Your instructions: Write the entries out exactly, with the final line being the one containing "structure tokens, strides".

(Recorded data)
-----

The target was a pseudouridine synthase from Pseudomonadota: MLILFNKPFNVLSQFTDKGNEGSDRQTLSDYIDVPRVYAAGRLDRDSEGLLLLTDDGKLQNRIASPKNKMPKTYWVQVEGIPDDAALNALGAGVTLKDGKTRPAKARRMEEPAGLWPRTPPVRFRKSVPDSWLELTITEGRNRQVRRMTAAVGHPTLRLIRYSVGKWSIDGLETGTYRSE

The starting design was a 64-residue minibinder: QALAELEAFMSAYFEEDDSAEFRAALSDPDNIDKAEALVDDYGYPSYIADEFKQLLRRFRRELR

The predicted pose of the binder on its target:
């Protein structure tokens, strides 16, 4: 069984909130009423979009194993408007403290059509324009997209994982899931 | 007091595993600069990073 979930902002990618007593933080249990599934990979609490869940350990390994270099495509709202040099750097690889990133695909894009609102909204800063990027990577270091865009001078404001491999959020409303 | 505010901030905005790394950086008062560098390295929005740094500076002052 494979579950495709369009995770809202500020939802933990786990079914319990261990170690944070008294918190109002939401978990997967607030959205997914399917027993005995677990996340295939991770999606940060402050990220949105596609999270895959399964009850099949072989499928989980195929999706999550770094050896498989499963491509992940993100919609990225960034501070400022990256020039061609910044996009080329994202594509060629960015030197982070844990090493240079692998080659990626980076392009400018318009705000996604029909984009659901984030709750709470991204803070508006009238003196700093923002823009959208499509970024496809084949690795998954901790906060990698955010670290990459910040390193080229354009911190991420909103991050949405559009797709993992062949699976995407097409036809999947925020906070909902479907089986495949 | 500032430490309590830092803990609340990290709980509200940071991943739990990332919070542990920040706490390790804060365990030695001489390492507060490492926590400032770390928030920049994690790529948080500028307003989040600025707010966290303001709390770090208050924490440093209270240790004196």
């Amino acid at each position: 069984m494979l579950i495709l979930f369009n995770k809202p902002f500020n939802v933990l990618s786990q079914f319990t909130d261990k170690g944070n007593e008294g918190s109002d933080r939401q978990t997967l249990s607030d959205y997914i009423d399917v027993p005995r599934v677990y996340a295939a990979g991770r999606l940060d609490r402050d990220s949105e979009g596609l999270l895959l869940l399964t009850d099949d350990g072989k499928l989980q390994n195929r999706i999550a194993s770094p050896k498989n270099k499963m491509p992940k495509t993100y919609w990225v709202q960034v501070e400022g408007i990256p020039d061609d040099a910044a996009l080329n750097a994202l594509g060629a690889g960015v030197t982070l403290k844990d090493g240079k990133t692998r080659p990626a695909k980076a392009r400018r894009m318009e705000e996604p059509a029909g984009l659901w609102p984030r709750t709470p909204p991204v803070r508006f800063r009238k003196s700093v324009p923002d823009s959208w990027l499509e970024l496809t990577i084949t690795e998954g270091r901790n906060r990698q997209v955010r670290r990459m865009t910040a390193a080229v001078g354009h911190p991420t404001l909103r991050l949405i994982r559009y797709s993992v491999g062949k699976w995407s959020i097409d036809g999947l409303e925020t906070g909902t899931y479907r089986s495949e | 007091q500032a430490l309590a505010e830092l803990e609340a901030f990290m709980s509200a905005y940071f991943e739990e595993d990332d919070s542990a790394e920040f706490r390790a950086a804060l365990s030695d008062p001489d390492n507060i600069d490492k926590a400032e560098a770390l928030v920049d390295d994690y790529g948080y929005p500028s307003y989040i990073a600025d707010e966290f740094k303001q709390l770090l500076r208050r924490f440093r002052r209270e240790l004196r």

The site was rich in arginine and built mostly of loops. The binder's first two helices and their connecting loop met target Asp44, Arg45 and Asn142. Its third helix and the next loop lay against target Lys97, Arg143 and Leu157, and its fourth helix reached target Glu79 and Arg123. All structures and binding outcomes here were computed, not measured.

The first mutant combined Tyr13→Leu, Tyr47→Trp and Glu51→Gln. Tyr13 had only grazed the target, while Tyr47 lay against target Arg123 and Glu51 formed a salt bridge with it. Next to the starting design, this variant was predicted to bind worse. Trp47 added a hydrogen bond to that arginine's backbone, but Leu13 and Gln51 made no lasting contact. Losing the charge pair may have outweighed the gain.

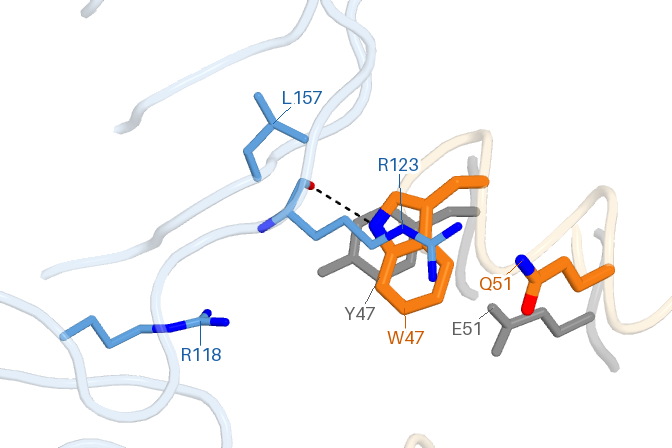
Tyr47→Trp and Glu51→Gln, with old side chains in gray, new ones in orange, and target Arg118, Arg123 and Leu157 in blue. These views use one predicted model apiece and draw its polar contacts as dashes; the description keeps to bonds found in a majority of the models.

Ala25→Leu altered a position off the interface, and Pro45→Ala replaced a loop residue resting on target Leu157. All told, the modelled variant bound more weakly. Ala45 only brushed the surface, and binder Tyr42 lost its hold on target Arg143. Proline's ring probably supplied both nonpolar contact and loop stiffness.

-----

Reply:
The target was a pseudouridine synthase from Pseudomonadota: MLILFNKPFNVLSQFTDKGNEGSDRQTLSDYIDVPRVYAAGRLDRDSEGLLLLTDDGKLQNRIASPKNKMPKTYWVQVEGIPDDAALNALGAGVTLKDGKTRPAKARRMEEPAGLWPRTPPVRFRKSVPDSWLELTITEGRNRQVRRMTAAVGHPTLRLIRYSVGKWSIDGLETGTYRSE

The starting design was a 64-residue minibinder: QALAELEAFMSAYFEEDDSAEFRAALSDPDNIDKAEALVDDYGYPSYIADEFKQLLRRFRRELR

The predicted pose of the binder on its target:
């Protein structure tokens, strides 16, 4: 069984909130009423979009194993408007403290059509324009997209994982899931 | 007091595993600069990073 979930902002990618007593933080249990599934990979609490869940350990390994270099495509709202040099750097690889990133695909894009609102909204800063990027990577270091865009001078404001491999959020409303 | 505010901030905005790394950086008062560098390295929005740094500076002052 494979579950495709369009995770809202500020939802933990786990079914319990261990170690944070008294918190109002939401978990997967607030959205997914399917027993005995677990996340295939991770999606940060402050990220949105596609999270895959399964009850099949072989499928989980195929999706999550770094050896498989499963491509992940993100919609990225960034501070400022990256020039061609910044996009080329994202594509060629960015030197982070844990090493240079692998080659990626980076392009400018318009705000996604029909984009659901984030709750709470991204803070508006009238003196700093923002823009959208499509970024496809084949690795998954901790906060990698955010670290990459910040390193080229354009911190991420909103991050949405559009797709993992062949699976995407097409036809999947925020906070909902479907089986495949 | 500032430490309590830092803990609340990290709980509200940071991943739990990332919070542990920040706490390790804060365990030695001489390492507060490492926590400032770390928030920049994690790529948080500028307003989040600025707010966290303001709390770090208050924490440093209270240790004196």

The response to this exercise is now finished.